Observation data (J2000 epoch)
- Constellation: Cetus
- Right ascension: 02^{h} 48^{m} 14.8^{s}
- Declination: +04° 34′ 40.8″
- Redshift: 0.023660
- Heliocentric radial velocity: 7,093 km/s
- Distance: 331 Mly (101.39 ± 7.10 Mpc)
- Apparent magnitude (V): 13.0
- Apparent magnitude (B): 14.0

Characteristics
- Type: S0
- Size: 109,000 ly (estimated 33.27 kpc)
- Apparent size (V): 1.3' x1.0'

Other designations
- PGC 10613, UGC 2278, MCG +01-08-003, CGCG 415-011, NPM1G +04.0092

= NGC 1101 =

Galaxy in the constellation Cetus

NGC 1101 is a lenticular galaxy in the Cetus constellation, and is an estimated 331 million light-years away from Earth. It was discovered on 22 November 1876 by French astronomer Edouard Stephan, who described it as "very faint, small, round with a brighter middle".

NGC 1101 contains a flat-spectrum radio source and it has a HI line width.

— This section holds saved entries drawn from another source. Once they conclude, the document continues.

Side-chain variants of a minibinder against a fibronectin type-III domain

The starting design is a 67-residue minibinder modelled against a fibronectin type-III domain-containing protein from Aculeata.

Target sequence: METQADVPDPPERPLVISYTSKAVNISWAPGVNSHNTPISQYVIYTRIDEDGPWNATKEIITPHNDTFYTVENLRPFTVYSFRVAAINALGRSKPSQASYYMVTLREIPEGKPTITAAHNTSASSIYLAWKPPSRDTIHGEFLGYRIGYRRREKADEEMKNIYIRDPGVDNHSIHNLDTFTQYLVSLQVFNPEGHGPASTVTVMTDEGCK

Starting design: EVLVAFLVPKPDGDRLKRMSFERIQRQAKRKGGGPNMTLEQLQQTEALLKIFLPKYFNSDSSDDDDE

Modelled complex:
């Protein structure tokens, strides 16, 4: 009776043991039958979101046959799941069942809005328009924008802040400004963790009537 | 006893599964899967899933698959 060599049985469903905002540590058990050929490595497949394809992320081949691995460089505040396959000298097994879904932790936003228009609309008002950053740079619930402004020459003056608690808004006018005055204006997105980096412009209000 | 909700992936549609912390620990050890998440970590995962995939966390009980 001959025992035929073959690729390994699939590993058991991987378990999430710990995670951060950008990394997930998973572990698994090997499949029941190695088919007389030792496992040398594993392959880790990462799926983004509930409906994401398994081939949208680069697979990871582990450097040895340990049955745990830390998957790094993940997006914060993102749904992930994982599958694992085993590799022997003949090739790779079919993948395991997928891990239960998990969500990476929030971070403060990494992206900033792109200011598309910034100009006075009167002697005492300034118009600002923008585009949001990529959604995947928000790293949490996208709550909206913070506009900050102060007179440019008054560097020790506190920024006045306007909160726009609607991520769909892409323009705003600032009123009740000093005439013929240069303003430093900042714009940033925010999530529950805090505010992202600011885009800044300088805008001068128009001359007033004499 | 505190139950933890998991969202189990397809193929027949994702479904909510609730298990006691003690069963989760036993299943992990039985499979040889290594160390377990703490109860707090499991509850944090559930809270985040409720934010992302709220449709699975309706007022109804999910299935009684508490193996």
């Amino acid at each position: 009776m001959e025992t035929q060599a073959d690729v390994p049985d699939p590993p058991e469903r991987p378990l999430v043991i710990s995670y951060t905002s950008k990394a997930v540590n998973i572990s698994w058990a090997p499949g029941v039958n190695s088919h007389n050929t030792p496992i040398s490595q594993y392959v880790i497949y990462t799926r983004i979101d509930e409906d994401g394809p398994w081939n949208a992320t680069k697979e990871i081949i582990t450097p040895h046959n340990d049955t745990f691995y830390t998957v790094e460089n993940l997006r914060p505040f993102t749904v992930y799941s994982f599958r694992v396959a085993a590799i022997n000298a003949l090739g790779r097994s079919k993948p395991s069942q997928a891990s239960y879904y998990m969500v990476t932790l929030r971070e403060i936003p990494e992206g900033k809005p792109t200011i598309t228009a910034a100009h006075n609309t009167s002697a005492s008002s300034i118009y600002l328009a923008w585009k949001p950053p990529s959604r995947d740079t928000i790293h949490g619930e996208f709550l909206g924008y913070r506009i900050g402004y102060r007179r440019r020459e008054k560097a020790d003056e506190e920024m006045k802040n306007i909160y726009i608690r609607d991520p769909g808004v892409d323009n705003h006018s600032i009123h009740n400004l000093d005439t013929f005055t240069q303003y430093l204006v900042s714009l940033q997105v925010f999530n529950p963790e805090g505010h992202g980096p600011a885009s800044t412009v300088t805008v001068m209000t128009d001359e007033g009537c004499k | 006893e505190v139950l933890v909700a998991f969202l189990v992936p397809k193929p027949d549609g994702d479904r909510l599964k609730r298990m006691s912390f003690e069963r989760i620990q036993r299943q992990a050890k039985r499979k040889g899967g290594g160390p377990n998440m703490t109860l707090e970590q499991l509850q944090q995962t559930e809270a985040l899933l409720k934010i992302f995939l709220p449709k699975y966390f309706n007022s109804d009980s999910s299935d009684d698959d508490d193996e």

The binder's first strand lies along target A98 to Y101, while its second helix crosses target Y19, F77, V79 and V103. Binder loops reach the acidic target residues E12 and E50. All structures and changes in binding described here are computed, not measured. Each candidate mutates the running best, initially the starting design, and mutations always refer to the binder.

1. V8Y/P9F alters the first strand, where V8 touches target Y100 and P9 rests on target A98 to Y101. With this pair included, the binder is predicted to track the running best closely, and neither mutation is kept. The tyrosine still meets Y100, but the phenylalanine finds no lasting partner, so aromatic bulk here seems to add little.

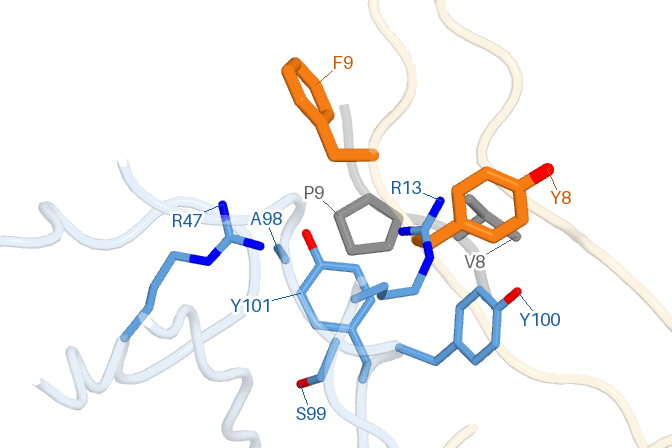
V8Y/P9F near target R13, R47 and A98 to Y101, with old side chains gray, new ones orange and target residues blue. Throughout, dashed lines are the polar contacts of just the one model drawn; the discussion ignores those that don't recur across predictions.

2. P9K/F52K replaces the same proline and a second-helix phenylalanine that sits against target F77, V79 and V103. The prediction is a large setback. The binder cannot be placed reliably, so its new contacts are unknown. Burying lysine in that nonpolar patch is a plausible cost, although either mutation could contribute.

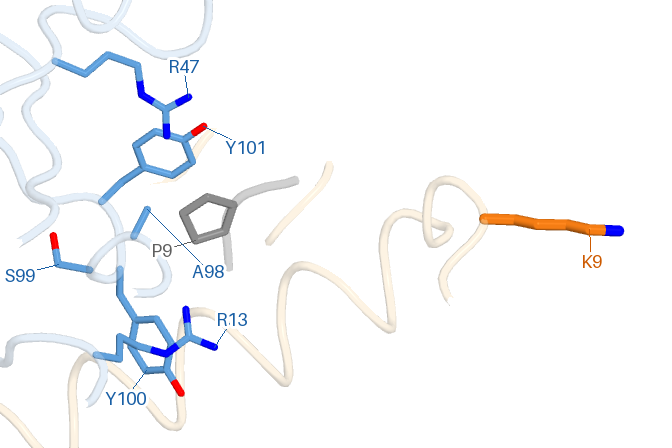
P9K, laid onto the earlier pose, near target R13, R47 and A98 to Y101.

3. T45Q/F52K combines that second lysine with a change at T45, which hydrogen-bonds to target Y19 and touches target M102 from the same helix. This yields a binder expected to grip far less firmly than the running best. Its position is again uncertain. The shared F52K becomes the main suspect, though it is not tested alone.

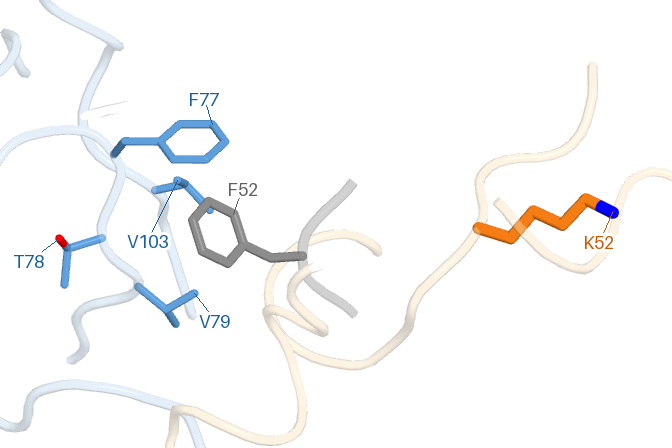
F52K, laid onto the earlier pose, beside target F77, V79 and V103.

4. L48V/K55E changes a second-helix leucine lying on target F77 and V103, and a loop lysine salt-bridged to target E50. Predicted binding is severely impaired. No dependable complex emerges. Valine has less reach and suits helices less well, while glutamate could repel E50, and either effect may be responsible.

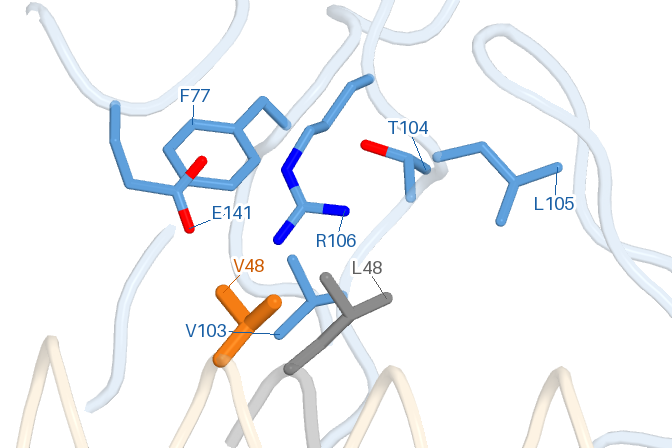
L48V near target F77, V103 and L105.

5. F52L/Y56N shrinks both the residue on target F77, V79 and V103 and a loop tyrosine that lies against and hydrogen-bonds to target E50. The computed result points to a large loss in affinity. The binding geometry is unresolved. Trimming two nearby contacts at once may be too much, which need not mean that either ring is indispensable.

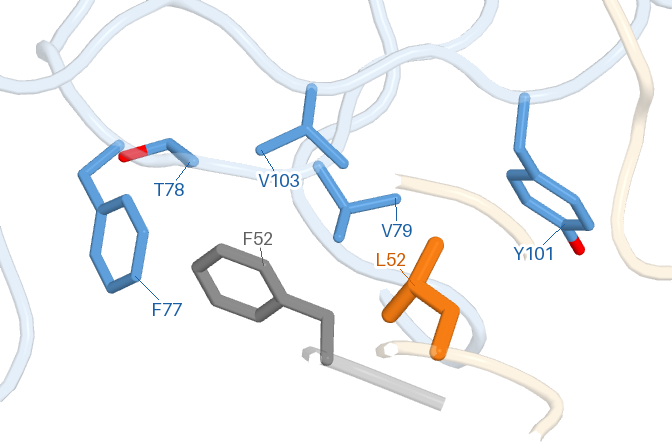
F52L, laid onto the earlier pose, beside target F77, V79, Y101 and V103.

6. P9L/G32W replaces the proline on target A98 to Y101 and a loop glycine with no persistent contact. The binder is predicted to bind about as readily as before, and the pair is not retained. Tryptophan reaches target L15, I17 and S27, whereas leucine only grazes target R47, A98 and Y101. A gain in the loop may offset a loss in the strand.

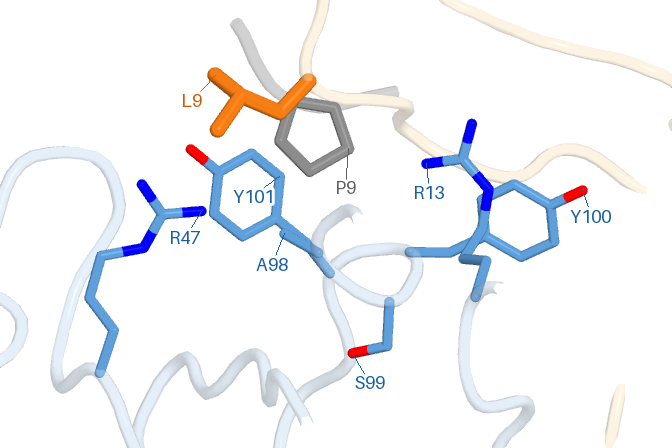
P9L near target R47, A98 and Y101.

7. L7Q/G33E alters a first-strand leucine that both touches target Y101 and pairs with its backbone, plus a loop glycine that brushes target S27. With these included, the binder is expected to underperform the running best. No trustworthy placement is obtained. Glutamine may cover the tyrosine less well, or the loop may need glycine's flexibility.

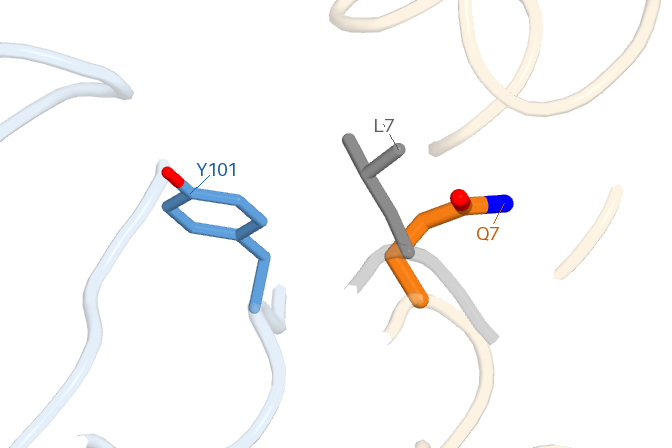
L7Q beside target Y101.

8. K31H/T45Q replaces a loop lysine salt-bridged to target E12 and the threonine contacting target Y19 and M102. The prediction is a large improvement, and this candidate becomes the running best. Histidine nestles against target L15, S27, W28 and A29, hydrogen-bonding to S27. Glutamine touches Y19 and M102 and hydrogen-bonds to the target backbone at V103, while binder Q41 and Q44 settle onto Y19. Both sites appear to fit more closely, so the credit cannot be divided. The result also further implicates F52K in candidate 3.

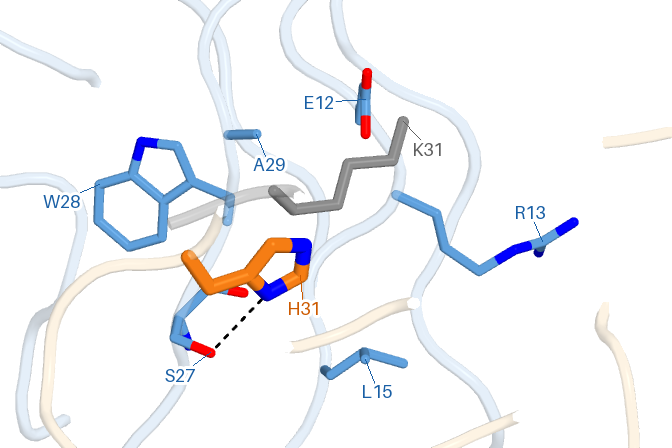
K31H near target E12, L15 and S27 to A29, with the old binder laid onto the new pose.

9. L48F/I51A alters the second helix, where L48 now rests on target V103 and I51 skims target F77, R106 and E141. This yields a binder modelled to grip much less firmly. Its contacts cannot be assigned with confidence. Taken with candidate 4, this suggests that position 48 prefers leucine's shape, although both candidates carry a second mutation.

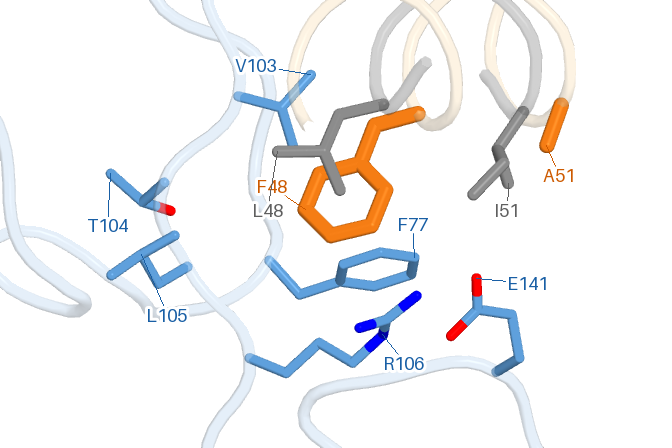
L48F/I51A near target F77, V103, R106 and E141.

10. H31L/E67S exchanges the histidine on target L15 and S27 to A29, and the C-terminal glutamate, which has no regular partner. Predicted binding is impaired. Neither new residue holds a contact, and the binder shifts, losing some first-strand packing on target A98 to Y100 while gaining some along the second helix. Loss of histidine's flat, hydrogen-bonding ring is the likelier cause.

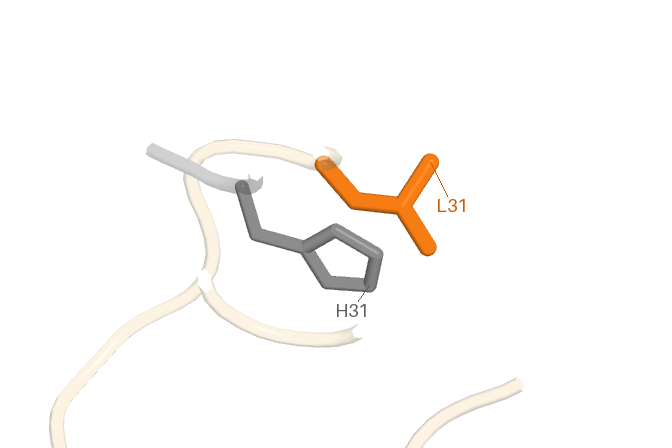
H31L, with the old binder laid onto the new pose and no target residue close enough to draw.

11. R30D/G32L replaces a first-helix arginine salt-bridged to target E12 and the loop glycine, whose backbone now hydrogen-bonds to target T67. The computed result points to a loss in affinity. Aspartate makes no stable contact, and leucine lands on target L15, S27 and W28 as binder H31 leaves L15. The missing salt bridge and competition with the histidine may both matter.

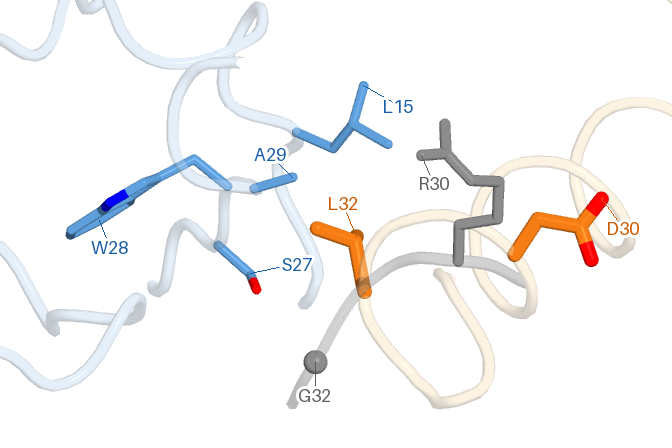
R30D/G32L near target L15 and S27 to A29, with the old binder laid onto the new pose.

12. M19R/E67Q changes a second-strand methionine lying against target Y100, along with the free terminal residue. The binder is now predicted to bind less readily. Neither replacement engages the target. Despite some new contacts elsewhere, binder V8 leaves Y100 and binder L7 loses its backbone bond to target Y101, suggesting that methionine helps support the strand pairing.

To date, a non-redshift measurement gives the galaxy a distance of 81,700 megaparsecs (Mpc) or equal to ~266 million light-years. This value is just outside the Hubble distance values. According to NASA/IPAC database, the diameter of NGC 1101 is calculated to be around 41.3 kiloparsecs (~135,000 light-years) if the Hubble distance were to calculate it.